« Augmentation de salaire et meilleures conditions pour un meilleur service », les fonctionnaires se mobilisent

Cinquante salariés exigent que le ministère de la Fonction publique s'assoie pour « négocier une fois pour toutes avec les syndicats une augmentation de salaire, compte tenu de la perte de pouvoir d'achat de 3,1% », ce qui se traduit par plus de 1.860 millions d'euros que le gouvernement doit aux 3,5 millions d'employés publics, dont 11.160 dans la province de Zamora, « un fardeau pour ceux qui sont les garants de l'État de bien-être », a déclaré Rosa María Herrero, secrétaire d'État. de CSIF à Zamora, au début de la concentration dans le capital également appelée par l'UGT et CC OO. Ce pourcentage est passé à 20 % depuis 2010, année des premières baisses de salaire.

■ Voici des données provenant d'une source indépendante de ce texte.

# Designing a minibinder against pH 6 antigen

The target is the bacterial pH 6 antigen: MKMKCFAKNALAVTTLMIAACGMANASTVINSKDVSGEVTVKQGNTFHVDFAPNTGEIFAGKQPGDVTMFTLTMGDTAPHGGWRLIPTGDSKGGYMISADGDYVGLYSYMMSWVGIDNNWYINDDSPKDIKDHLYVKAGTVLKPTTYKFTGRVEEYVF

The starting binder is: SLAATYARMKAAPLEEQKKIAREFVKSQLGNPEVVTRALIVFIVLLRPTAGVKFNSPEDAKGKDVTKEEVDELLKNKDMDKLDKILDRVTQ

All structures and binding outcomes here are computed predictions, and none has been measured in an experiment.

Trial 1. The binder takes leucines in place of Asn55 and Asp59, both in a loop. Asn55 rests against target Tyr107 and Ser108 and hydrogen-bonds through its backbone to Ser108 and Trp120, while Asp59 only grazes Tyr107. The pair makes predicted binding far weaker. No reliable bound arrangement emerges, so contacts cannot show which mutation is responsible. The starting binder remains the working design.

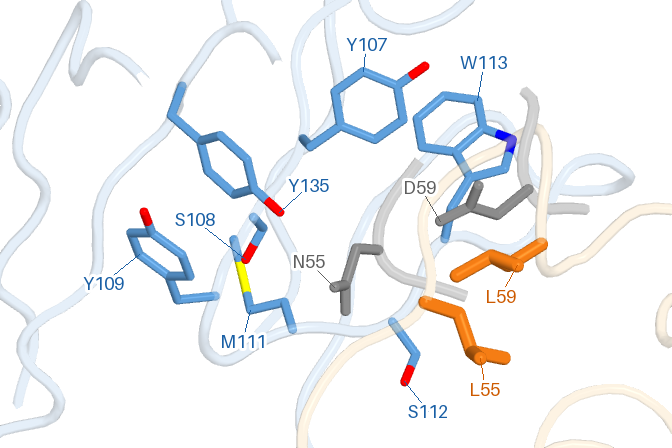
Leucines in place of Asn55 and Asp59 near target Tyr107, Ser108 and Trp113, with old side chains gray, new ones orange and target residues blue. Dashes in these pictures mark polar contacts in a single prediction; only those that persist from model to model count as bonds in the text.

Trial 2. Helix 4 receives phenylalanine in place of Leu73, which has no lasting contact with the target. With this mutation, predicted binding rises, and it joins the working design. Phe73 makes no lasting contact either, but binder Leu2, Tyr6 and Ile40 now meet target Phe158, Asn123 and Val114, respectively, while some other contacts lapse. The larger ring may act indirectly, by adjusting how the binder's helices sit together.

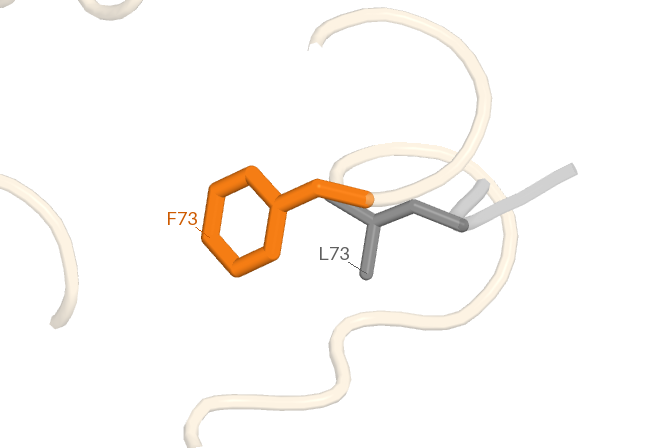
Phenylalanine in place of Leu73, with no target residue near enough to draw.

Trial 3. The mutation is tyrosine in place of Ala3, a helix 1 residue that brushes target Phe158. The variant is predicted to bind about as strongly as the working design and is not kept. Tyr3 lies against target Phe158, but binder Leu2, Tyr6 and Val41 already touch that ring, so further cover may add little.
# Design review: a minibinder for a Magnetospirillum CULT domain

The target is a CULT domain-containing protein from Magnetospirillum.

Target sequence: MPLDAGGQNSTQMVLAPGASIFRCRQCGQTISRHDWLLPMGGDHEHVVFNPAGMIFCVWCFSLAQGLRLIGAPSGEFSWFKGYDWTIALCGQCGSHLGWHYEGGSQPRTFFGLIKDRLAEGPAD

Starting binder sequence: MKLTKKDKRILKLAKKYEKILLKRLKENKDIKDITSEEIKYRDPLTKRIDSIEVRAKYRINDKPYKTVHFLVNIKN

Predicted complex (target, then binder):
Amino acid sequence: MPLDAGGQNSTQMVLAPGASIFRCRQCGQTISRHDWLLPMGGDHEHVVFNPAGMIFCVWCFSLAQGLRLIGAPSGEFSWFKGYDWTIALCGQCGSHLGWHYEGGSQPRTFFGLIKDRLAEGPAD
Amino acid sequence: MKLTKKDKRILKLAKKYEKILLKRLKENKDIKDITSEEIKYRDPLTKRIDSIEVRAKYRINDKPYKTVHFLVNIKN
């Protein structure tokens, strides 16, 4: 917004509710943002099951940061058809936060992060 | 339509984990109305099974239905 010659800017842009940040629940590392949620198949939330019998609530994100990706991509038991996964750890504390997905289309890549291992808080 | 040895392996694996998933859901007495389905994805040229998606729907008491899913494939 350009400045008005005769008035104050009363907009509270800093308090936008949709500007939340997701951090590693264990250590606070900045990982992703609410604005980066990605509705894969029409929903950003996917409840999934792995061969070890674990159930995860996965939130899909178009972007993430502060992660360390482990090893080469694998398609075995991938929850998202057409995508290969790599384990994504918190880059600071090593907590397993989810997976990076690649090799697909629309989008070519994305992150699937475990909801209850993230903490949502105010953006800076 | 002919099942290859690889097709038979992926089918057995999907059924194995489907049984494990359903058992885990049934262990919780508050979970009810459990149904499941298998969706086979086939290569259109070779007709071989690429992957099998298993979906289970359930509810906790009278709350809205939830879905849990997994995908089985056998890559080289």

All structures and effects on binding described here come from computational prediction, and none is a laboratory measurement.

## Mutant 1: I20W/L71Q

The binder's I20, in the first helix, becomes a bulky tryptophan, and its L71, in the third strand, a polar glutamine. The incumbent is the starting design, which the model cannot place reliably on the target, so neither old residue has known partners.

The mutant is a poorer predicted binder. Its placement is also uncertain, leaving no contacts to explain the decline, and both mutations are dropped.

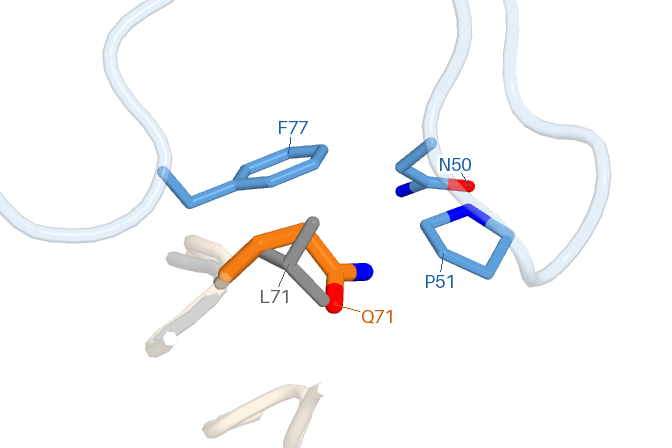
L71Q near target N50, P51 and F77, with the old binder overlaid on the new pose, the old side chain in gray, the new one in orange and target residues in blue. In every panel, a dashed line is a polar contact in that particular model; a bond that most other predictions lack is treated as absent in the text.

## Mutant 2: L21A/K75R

Sous le mot d'ordre Emploi « emploi, augmentations de salaire et amélioration de l'emploi pour les fonctionnaires », et sans exclure l'appel à une grève générale du secteur public, les trois syndicats ont organisé des mobilisations dans tout le pays, pour dénoncer la détérioration dans chacun des services publics, « dans l'Éducation, dans la Santé, dans la Justice, en tout, parce que ce gouvernement ignore les fonctionnaires, ne nous écoute pas et ne fait pas écho à nos réclamations » en raison de la détérioration progressive de leurs salaires, exigeant chaque année une augmentation selon l'IPC, comme c'est le cas pour les retraites.

250 municipalités de Zamoran avec moins de personnel et des services publics de moins bonne qualité

Le responsable des Services Publics de CC OO, José Ramón Jiménez, a voulu montrer les conséquences de cette inaction du gouvernement central pour les 250 municipalités de cette province, avec une situation particulièrement préoccupante en elle-même, voyant ralentir « le taux de remplacement des employés publics, le carcan légal », c'est-à-dire l'augmentation du personnel « au détriment des besoins des municipalités », de sorte que « les habitants des villages disposent de services publics insuffisants », José Ramón Jiménez a a dénoncé en référence aux secrétaires municipaux que les lois de stabilité n'ont pas réussi à sauver.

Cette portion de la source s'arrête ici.